> **Task to carry out**:
Print all the records below exactly as they stand, but leave out the pictures.

(Items listed in a dataset)
■ ■ ■ ■
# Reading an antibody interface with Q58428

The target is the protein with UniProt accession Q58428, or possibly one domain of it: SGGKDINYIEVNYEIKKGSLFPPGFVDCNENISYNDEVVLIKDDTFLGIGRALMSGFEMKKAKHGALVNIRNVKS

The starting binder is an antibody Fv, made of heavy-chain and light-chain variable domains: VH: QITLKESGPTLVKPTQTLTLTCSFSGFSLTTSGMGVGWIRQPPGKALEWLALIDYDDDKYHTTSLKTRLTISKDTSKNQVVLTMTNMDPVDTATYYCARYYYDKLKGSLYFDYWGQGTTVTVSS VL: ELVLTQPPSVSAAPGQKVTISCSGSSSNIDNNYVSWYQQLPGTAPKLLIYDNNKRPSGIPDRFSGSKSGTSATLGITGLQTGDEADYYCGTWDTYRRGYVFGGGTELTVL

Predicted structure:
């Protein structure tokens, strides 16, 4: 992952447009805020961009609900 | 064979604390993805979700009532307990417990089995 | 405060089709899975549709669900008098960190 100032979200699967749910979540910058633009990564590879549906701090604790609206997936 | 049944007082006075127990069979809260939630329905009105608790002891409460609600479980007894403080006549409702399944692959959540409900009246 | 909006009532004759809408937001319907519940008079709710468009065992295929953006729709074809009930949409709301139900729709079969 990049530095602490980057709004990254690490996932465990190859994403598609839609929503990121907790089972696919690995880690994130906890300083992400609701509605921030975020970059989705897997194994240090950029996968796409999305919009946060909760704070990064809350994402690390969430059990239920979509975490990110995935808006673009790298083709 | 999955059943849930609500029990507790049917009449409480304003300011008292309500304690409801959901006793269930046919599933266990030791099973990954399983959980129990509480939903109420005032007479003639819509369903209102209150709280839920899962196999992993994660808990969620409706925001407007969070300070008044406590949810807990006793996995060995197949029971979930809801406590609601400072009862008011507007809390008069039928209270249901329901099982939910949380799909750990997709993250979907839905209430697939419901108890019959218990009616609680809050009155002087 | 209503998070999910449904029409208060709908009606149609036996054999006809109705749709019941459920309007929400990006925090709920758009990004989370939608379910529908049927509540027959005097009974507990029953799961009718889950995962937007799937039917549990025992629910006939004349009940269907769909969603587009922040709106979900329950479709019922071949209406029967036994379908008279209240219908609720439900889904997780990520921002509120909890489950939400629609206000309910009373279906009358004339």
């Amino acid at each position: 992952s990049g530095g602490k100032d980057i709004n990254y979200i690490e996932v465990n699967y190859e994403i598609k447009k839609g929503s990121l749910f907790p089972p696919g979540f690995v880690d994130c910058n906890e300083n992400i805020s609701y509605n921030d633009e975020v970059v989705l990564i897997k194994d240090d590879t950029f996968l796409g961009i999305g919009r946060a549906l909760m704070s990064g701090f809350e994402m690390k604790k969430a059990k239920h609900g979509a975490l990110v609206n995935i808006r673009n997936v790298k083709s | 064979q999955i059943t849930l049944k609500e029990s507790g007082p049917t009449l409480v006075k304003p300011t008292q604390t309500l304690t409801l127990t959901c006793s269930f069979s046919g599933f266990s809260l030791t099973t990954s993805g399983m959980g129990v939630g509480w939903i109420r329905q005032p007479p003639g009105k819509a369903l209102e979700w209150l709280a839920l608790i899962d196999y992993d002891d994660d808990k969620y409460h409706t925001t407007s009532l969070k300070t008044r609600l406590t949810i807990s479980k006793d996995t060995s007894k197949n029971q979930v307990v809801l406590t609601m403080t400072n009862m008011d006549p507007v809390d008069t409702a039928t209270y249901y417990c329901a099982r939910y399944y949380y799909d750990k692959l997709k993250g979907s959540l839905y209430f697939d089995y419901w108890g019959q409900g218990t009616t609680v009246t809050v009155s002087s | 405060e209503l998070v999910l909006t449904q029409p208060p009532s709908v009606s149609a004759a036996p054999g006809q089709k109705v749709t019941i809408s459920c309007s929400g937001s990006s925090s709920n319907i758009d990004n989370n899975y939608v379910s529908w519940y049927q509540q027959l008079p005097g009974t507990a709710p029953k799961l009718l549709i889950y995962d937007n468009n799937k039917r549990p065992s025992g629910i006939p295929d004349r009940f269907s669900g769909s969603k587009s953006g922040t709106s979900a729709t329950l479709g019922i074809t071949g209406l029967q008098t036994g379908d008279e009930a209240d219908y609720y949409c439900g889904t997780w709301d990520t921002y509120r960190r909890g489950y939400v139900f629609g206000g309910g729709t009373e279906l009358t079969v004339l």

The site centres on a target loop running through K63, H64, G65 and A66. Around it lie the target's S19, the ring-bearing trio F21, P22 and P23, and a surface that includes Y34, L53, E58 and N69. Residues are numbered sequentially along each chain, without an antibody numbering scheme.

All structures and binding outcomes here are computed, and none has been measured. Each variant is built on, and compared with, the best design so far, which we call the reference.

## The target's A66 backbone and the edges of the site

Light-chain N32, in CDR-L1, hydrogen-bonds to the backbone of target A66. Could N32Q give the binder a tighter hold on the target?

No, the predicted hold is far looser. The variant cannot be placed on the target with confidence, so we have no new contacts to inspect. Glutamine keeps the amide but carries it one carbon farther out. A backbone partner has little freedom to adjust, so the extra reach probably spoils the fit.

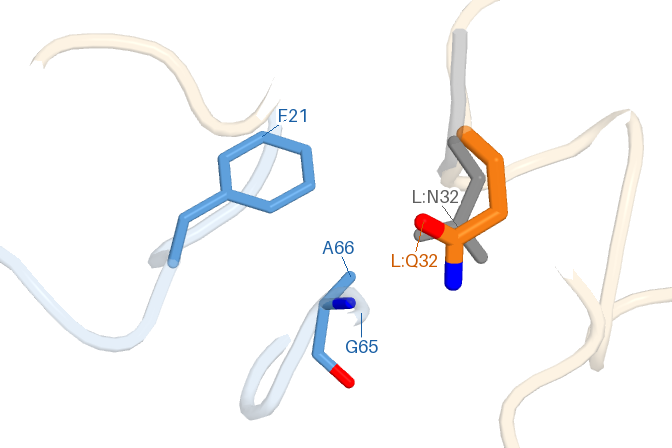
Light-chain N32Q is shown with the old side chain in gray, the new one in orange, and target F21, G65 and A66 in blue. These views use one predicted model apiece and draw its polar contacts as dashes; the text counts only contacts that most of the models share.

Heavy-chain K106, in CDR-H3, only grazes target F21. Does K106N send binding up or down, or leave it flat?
■ ■ ■ ■
> **Result**:
# Reading an antibody interface with Q58428

The target is the protein with UniProt accession Q58428, or possibly one domain of it: SGGKDINYIEVNYEIKKGSLFPPGFVDCNENISYNDEVVLIKDDTFLGIGRALMSGFEMKKAKHGALVNIRNVKS

The starting binder is an antibody Fv, made of heavy-chain and light-chain variable domains: VH: QITLKESGPTLVKPTQTLTLTCSFSGFSLTTSGMGVGWIRQPPGKALEWLALIDYDDDKYHTTSLKTRLTISKDTSKNQVVLTMTNMDPVDTATYYCARYYYDKLKGSLYFDYWGQGTTVTVSS VL: ELVLTQPPSVSAAPGQKVTISCSGSSSNIDNNYVSWYQQLPGTAPKLLIYDNNKRPSGIPDRFSGSKSGTSATLGITGLQTGDEADYYCGTWDTYRRGYVFGGGTELTVL

Predicted structure:
């Protein structure tokens, strides 16, 4: 992952447009805020961009609900 | 064979604390993805979700009532307990417990089995 | 405060089709899975549709669900008098960190 100032979200699967749910979540910058633009990564590879549906701090604790609206997936 | 049944007082006075127990069979809260939630329905009105608790002891409460609600479980007894403080006549409702399944692959959540409900009246 | 909006009532004759809408937001319907519940008079709710468009065992295929953006729709074809009930949409709301139900729709079969 990049530095602490980057709004990254690490996932465990190859994403598609839609929503990121907790089972696919690995880690994130906890300083992400609701509605921030975020970059989705897997194994240090950029996968796409999305919009946060909760704070990064809350994402690390969430059990239920979509975490990110995935808006673009790298083709 | 999955059943849930609500029990507790049917009449409480304003300011008292309500304690409801959901006793269930046919599933266990030791099973990954399983959980129990509480939903109420005032007479003639819509369903209102209150709280839920899962196999992993994660808990969620409706925001407007969070300070008044406590949810807990006793996995060995197949029971979930809801406590609601400072009862008011507007809390008069039928209270249901329901099982939910949380799909750990997709993250979907839905209430697939419901108890019959218990009616609680809050009155002087 | 209503998070999910449904029409208060709908009606149609036996054999006809109705749709019941459920309007929400990006925090709920758009990004989370939608379910529908049927509540027959005097009974507990029953799961009718889950995962937007799937039917549990025992629910006939004349009940269907769909969603587009922040709106979900329950479709019922071949209406029967036994379908008279209240219908609720439900889904997780990520921002509120909890489950939400629609206000309910009373279906009358004339």
């Amino acid at each position: 992952s990049g530095g602490k100032d980057i709004n990254y979200i690490e996932v465990n699967y190859e994403i598609k447009k839609g929503s990121l749910f907790p089972p696919g979540f690995v880690d994130c910058n906890e300083n992400i805020s609701y509605n921030d633009e975020v970059v989705l990564i897997k194994d240090d590879t950029f996968l796409g961009i999305g919009r946060a549906l909760m704070s990064g701090f809350e994402m690390k604790k969430a059990k239920h609900g979509a975490l990110v609206n995935i808006r673009n997936v790298k083709s | 064979q999955i059943t849930l049944k609500e029990s507790g007082p049917t009449l409480v006075k304003p300011t008292q604390t309500l304690t409801l127990t959901c006793s269930f069979s046919g599933f266990s809260l030791t099973t990954s993805g399983m959980g129990v939630g509480w939903i109420r329905q005032p007479p003639g009105k819509a369903l209102e979700w209150l709280a839920l608790i899962d196999y992993d002891d994660d808990k969620y409460h409706t925001t407007s009532l969070k300070t008044r609600l406590t949810i807990s479980k006793d996995t060995s007894k197949n029971q979930v307990v809801l406590t609601m403080t400072n009862m008011d006549p507007v809390d008069t409702a039928t209270y249901y417990c329901a099982r939910y399944y949380y799909d750990k692959l997709k993250g979907s959540l839905y209430f697939d089995y419901w108890g019959q409900g218990t009616t609680v009246t809050v009155s002087s | 405060e209503l998070v999910l909006t449904q029409p208060p009532s709908v009606s149609a004759a036996p054999g006809q089709k109705v749709t019941i809408s459920c309007s929400g937001s990006s925090s709920n319907i758009d990004n989370n899975y939608v379910s529908w519940y049927q509540q027959l008079p005097g009974t507990a709710p029953k799961l009718l549709i889950y995962d937007n468009n799937k039917r549990p065992s025992g629910i006939p295929d004349r009940f269907s669900g769909s969603k587009s953006g922040t709106s979900a729709t329950l479709g019922i074809t071949g209406l029967q008098t036994g379908d008279e009930a209240d219908y609720y949409c439900g889904t997780w709301d990520t921002y509120r960190r909890g489950y939400v139900f629609g206000g309910g729709t009373e279906l009358t079969v004339l």

The site centres on a target loop running through K63, H64, G65 and A66. Around it lie the target's S19, the ring-bearing trio F21, P22 and P23, and a surface that includes Y34, L53, E58 and N69. Residues are numbered sequentially along each chain, without an antibody numbering scheme.

All structures and binding outcomes here are computed, and none has been measured. Each variant is built on, and compared with, the best design so far, which we call the reference.

## The target's A66 backbone and the edges of the site

Light-chain N32, in CDR-L1, hydrogen-bonds to the backbone of target A66. Could N32Q give the binder a tighter hold on the target?

No, the predicted hold is far looser. The variant cannot be placed on the target with confidence, so we have no new contacts to inspect. Glutamine keeps the amide but carries it one carbon farther out. A backbone partner has little freedom to adjust, so the extra reach probably spoils the fit.

Light-chain N32Q is shown with the old side chain in gray, the new one in orange, and target F21, G65 and A66 in blue. These views use one predicted model apiece and draw its polar contacts as dashes; the text counts only contacts that most of the models share.

Heavy-chain K106, in CDR-H3, only grazes target F21. Does K106N send binding up or down, or leave it flat?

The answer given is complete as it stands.